PROBLEM STATEMENT »
Produce as output only the lines below starting at the line with "User: And M52H, in CDR2?" and continuing through the line with "User: What about F54K in CDR2?", each one exactly as written.

DATA RECORDS »
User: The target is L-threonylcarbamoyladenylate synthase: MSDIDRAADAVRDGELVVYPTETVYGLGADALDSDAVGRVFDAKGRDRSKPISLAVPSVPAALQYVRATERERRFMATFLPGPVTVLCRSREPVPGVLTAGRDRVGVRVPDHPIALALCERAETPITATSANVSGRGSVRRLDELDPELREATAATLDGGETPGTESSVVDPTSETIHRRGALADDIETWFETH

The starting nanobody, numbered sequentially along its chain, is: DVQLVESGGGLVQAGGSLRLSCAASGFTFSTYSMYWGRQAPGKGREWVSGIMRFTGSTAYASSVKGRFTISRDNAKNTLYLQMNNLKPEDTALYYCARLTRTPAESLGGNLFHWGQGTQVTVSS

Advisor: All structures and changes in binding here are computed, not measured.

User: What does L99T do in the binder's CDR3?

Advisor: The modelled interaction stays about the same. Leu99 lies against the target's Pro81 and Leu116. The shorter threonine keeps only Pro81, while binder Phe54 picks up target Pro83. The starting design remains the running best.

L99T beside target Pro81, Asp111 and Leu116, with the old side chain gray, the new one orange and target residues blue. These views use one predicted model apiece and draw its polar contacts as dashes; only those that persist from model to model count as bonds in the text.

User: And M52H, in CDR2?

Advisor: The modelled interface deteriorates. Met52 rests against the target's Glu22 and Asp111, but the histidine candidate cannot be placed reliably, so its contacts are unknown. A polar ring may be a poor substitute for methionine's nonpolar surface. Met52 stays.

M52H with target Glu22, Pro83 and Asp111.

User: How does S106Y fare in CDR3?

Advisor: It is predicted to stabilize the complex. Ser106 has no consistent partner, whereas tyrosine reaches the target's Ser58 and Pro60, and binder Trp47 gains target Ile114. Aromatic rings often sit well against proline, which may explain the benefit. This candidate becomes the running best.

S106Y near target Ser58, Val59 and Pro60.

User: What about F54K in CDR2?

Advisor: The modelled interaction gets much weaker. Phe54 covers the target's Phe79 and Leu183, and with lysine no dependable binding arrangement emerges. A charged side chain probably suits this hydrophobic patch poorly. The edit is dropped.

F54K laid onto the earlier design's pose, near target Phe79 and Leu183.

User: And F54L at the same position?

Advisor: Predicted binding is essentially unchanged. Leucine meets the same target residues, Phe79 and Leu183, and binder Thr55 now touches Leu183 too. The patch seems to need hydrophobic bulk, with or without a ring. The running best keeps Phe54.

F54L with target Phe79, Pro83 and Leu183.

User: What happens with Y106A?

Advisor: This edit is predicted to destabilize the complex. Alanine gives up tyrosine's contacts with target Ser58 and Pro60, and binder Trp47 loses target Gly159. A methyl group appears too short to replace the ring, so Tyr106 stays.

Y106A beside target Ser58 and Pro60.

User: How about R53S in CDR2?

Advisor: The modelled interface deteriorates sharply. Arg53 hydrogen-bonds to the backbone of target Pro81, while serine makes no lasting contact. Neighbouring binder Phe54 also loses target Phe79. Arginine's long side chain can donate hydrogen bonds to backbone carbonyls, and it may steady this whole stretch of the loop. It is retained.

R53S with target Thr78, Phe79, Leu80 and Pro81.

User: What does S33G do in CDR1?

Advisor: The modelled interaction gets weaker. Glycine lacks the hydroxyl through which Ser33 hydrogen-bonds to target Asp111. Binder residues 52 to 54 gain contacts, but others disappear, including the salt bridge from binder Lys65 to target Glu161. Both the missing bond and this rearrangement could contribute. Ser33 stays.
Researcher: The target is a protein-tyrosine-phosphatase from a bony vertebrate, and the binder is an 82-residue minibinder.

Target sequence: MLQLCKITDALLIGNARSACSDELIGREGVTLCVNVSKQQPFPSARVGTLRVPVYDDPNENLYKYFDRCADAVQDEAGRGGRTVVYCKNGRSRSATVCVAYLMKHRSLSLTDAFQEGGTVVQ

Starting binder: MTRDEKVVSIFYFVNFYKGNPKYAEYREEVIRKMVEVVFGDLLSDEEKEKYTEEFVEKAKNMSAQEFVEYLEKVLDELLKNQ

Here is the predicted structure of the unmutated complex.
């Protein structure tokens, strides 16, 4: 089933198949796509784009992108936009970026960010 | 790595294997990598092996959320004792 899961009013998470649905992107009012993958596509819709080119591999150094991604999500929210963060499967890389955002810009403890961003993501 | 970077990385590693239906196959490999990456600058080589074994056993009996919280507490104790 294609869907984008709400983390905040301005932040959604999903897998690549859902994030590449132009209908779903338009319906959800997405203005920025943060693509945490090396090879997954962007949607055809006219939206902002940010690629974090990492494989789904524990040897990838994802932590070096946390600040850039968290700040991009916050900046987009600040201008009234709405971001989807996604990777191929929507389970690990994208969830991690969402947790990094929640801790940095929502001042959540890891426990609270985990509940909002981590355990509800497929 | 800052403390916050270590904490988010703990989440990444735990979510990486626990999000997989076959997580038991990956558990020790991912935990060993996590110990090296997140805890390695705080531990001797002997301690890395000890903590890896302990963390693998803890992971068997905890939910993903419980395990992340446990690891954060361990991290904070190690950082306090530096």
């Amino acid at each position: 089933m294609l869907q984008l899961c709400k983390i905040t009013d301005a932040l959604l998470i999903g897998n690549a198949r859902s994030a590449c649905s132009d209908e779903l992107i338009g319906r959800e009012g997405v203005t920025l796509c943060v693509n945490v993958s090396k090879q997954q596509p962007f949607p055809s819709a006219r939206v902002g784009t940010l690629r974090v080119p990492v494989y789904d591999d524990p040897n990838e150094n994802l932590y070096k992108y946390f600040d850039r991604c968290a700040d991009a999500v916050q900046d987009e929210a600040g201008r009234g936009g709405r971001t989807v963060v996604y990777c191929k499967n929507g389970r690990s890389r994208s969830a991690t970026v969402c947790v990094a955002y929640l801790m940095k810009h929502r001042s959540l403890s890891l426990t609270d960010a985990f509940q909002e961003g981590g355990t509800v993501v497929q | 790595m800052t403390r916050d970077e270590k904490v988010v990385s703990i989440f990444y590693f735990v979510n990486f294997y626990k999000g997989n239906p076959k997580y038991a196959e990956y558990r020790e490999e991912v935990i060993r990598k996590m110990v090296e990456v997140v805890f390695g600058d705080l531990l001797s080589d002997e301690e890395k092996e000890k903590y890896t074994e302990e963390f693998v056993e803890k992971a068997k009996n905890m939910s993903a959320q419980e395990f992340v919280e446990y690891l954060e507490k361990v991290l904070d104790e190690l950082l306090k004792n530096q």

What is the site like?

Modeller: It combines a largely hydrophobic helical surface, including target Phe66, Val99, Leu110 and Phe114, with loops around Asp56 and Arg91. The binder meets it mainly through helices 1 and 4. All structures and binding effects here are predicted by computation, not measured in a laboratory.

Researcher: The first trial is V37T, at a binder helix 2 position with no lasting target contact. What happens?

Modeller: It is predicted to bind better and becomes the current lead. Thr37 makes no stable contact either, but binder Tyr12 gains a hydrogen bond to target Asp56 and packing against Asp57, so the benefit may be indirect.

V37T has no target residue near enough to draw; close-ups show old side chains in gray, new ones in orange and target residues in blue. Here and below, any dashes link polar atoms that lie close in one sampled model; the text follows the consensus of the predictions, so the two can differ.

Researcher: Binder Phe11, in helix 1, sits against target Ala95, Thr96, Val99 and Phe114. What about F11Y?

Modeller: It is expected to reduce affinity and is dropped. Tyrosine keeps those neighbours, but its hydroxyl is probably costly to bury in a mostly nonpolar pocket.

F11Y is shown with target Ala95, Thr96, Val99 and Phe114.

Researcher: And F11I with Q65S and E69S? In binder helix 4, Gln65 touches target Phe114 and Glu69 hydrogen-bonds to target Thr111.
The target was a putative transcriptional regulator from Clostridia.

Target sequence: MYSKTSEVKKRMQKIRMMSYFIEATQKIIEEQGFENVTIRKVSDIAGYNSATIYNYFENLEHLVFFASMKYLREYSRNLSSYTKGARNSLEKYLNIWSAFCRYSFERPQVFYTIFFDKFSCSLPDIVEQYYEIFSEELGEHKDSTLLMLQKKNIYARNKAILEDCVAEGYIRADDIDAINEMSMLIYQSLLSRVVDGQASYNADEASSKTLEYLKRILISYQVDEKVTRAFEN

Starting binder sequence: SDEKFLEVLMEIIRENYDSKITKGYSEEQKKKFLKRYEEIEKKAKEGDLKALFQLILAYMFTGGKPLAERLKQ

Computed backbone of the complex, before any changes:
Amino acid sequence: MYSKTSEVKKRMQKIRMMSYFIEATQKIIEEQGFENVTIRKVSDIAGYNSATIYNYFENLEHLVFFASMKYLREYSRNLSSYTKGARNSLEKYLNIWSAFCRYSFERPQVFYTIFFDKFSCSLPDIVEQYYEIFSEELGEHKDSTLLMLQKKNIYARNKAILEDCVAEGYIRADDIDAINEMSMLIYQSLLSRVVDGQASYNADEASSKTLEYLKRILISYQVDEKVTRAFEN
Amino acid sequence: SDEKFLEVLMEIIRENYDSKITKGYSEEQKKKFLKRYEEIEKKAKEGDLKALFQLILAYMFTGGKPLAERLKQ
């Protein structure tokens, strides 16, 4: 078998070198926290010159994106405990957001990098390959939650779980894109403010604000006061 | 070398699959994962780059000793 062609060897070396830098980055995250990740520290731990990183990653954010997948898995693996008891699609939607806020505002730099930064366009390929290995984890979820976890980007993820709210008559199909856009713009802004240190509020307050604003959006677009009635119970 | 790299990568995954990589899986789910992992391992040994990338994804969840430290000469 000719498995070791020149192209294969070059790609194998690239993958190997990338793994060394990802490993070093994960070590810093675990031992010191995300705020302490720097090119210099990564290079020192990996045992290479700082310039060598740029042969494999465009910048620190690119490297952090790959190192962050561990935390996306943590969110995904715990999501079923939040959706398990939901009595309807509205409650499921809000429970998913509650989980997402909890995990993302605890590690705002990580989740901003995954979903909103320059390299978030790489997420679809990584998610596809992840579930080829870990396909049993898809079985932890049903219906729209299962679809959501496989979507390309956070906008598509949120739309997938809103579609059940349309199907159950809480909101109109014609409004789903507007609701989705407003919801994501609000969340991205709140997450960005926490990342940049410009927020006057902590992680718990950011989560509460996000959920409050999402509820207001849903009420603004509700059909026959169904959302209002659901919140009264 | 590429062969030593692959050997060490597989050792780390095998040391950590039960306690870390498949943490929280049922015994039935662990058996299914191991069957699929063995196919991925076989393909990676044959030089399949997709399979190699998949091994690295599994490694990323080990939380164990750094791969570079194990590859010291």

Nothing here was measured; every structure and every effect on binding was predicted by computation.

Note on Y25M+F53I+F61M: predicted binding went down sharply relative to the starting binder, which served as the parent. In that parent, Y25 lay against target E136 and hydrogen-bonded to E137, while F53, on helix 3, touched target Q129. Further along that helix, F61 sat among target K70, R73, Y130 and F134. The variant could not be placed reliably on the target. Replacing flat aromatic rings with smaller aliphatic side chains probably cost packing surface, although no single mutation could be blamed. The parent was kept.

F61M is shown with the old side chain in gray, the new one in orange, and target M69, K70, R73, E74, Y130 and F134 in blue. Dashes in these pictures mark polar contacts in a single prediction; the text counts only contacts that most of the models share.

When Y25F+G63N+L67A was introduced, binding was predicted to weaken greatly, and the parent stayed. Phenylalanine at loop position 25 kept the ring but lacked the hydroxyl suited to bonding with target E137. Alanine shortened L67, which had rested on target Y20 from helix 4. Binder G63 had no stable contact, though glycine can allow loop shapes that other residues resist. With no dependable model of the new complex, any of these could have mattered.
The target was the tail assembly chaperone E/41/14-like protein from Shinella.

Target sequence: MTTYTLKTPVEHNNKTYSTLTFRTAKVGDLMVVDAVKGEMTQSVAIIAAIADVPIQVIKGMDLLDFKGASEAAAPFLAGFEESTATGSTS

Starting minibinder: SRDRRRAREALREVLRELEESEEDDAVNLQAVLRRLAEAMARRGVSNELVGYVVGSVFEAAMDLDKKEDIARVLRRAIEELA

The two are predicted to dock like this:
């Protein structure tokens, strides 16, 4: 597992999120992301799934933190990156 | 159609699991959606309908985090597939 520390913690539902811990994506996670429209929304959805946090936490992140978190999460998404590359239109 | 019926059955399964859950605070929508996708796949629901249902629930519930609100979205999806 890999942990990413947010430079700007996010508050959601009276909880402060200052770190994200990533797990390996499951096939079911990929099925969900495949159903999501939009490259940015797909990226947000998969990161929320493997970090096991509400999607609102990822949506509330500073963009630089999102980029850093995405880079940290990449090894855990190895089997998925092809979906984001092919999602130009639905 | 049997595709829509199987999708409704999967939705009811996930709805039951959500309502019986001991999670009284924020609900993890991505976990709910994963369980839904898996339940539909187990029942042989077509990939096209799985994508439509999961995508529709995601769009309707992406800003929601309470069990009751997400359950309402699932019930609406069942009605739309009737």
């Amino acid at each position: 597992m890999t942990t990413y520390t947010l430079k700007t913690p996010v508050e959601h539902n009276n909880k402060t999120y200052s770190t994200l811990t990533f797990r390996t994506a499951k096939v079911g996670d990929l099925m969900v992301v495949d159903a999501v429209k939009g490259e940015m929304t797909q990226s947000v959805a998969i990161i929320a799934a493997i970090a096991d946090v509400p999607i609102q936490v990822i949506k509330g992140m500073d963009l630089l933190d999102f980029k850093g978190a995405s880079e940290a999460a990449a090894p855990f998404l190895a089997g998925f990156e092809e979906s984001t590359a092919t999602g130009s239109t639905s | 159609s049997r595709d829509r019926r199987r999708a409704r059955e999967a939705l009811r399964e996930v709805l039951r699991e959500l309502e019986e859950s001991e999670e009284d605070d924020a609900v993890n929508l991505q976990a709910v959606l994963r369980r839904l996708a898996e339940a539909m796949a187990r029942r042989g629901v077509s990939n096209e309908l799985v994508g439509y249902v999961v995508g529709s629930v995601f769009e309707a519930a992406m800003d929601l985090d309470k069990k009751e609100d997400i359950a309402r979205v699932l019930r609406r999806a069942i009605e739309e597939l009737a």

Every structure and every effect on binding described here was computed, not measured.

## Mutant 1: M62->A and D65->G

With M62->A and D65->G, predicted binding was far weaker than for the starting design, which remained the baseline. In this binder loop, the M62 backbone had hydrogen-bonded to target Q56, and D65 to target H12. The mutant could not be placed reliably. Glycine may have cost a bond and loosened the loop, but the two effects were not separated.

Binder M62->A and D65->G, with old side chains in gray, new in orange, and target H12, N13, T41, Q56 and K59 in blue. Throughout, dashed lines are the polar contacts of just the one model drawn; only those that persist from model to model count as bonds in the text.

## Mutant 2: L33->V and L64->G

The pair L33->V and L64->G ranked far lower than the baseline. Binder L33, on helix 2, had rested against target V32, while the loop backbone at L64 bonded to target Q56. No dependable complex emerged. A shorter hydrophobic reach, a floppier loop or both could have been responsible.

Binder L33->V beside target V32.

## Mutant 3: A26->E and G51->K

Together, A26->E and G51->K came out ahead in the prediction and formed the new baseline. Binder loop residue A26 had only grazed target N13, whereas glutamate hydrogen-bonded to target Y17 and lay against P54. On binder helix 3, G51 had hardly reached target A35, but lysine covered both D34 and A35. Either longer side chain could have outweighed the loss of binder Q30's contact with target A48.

TASK OUTPUT »
User: And M52H, in CDR2?

Advisor: The modelled interface deteriorates. Met52 rests against the target's Glu22 and Asp111, but the histidine candidate cannot be placed reliably, so its contacts are unknown. A polar ring may be a poor substitute for methionine's nonpolar surface. Met52 stays.

M52H with target Glu22, Pro83 and Asp111.

User: How does S106Y fare in CDR3?

Advisor: It is predicted to stabilize the complex. Ser106 has no consistent partner, whereas tyrosine reaches the target's Ser58 and Pro60, and binder Trp47 gains target Ile114. Aromatic rings often sit well against proline, which may explain the benefit. This candidate becomes the running best.

S106Y near target Ser58, Val59 and Pro60.

User: What about F54K in CDR2?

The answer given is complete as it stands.